ConocoPhillips continues to operate the large but aging Beluga River and North Cook Inlet gas fields.

Nordaq Energy has been moving ahead with the development of a new gas field in the northern Kenai Peninsula, but has not disclosed the size of the field. The company is also exploring on the west side of the Cook Inlet.

Buccaneer Energy, an Australian independent, came to the Cook Inlet in 2010 and is now operating a new, small gas field in the northern Kenai Peninsula. The company is conducting an active exploration program, offshore and onshore, in the Cook Inlet basin.

Jack-up rigs

For its offshore exploration Buccaneer brought a jack-up rig to Cook Inlet in 2012 in conjunction with the Alaska Industrial Development and Export Authority. The rig has been drilling at Cosmopolitan, a known oil prospect offshore the southern Kenai Peninsula, where the company has found a new gas pool.

Furie Operating Alaska, previously Escopeta Oil Co., has also brought a jack-up rig to the inlet to conduct offshore exploration. The company has made an offshore gas find which it says it hopes to bring on line in the fourth quarter of 2014 from a new offshore platform and pipeline to be installed in the inlet. The size of the find is not clear.

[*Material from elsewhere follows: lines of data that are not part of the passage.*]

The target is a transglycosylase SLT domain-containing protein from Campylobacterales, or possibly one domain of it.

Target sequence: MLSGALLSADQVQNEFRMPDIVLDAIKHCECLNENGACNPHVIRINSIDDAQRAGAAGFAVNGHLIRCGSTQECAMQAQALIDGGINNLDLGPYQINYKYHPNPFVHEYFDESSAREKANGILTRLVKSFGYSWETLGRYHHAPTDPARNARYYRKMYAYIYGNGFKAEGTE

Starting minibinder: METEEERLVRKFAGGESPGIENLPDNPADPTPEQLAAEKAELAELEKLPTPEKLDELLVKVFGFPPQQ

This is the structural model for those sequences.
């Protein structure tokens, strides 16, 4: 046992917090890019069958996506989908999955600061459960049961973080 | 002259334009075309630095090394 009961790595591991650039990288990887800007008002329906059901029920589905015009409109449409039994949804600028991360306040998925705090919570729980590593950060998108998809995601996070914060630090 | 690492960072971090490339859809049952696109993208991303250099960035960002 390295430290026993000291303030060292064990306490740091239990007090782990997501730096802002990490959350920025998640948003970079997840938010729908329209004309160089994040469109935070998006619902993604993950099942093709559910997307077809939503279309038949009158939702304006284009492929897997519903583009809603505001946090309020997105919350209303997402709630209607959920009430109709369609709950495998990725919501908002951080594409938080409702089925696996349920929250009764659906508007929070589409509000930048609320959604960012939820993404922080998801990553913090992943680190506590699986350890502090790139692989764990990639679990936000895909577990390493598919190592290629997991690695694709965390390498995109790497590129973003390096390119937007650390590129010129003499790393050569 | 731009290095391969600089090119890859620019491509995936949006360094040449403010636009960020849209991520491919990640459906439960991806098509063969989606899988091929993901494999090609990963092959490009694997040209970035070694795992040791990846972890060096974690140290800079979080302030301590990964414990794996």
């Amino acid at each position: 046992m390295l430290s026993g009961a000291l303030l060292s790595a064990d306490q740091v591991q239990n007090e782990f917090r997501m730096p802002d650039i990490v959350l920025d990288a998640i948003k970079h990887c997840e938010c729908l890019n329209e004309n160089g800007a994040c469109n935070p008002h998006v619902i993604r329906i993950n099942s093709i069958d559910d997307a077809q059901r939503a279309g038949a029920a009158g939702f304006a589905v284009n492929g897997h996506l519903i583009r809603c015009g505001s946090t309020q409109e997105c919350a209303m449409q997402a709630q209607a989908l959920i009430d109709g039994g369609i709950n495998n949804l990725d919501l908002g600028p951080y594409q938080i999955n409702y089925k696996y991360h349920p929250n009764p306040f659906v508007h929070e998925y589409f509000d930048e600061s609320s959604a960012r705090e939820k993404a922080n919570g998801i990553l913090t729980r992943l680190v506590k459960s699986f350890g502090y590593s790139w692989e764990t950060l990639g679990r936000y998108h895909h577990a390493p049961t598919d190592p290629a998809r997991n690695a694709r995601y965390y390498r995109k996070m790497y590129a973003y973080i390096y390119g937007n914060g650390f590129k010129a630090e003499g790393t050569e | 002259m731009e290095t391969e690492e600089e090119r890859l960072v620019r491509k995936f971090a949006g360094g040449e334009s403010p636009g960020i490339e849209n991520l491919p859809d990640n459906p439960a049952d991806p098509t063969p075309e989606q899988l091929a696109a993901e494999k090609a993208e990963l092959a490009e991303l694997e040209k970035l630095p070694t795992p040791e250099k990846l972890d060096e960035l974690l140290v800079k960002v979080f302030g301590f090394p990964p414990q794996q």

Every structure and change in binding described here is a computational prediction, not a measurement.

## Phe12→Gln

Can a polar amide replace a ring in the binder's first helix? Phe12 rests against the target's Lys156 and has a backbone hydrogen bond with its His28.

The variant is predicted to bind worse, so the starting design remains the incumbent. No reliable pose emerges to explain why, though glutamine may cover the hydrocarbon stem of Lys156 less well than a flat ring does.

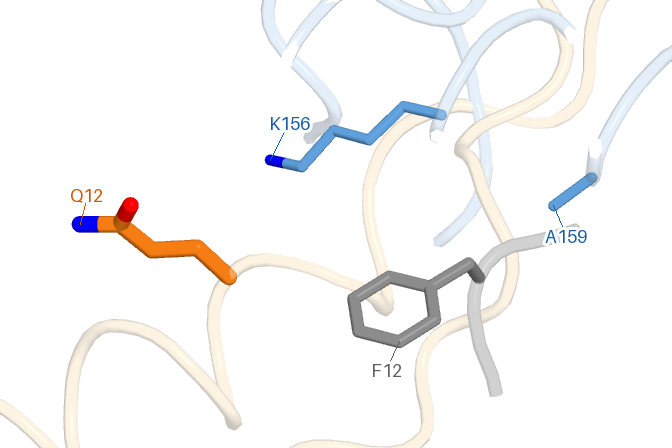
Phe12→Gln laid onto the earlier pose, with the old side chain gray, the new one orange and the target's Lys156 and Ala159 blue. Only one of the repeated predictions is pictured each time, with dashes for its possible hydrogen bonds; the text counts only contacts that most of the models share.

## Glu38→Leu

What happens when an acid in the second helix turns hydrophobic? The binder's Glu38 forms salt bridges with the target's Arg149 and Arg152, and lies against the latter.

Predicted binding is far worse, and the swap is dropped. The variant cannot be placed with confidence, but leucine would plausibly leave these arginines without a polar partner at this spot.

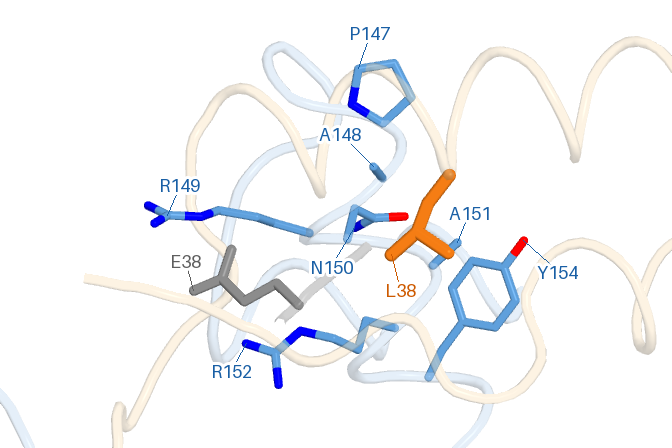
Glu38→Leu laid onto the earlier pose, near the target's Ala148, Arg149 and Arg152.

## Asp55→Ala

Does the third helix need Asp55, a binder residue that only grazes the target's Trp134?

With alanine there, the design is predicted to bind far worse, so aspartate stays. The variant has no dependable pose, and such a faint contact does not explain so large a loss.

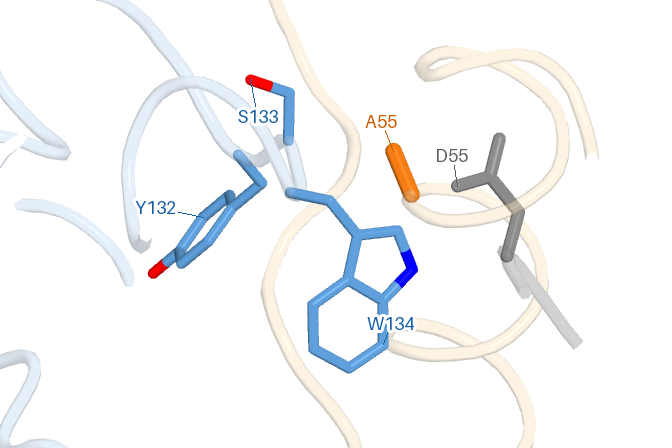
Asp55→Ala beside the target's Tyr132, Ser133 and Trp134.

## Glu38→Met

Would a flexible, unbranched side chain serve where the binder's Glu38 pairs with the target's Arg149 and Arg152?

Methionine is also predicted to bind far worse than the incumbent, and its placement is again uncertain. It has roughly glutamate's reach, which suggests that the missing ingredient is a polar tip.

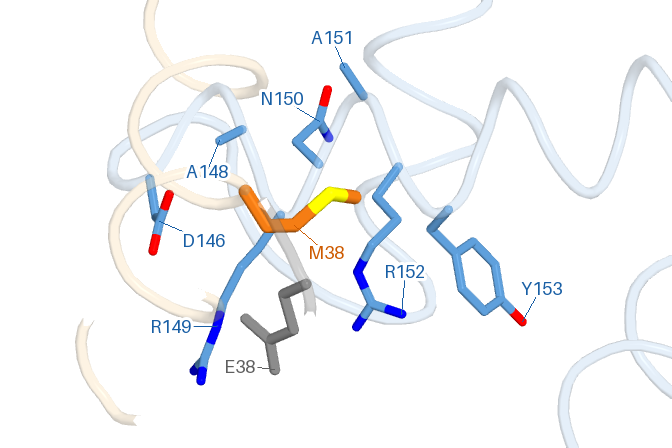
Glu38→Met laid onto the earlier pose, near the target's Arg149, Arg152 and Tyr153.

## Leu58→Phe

Meantime Aurora Gas, an independent gas producer that established a Cook Inlet presence in 2000, continues to operate some small gas fields on the west side of the inlet.

Apache Corp. arrived in Alaska in 2010, purchasing a large lease position in the Cook Inlet basin and announcing a major oil exploration program, including a multiyear program of 3-D seismic surveying onshore and offshore the inlet. The company has conducted seismic surveys onshore the west side of the inlet and across the northern portion of the upper Cook Inlet. But following disappointing results from an exploration well drilled on the west side of the inlet in 2013, and after expressing some frustration at the time taken to acquire some of the federal permits needed for its seismic work, the company has slowed down its Alaska program.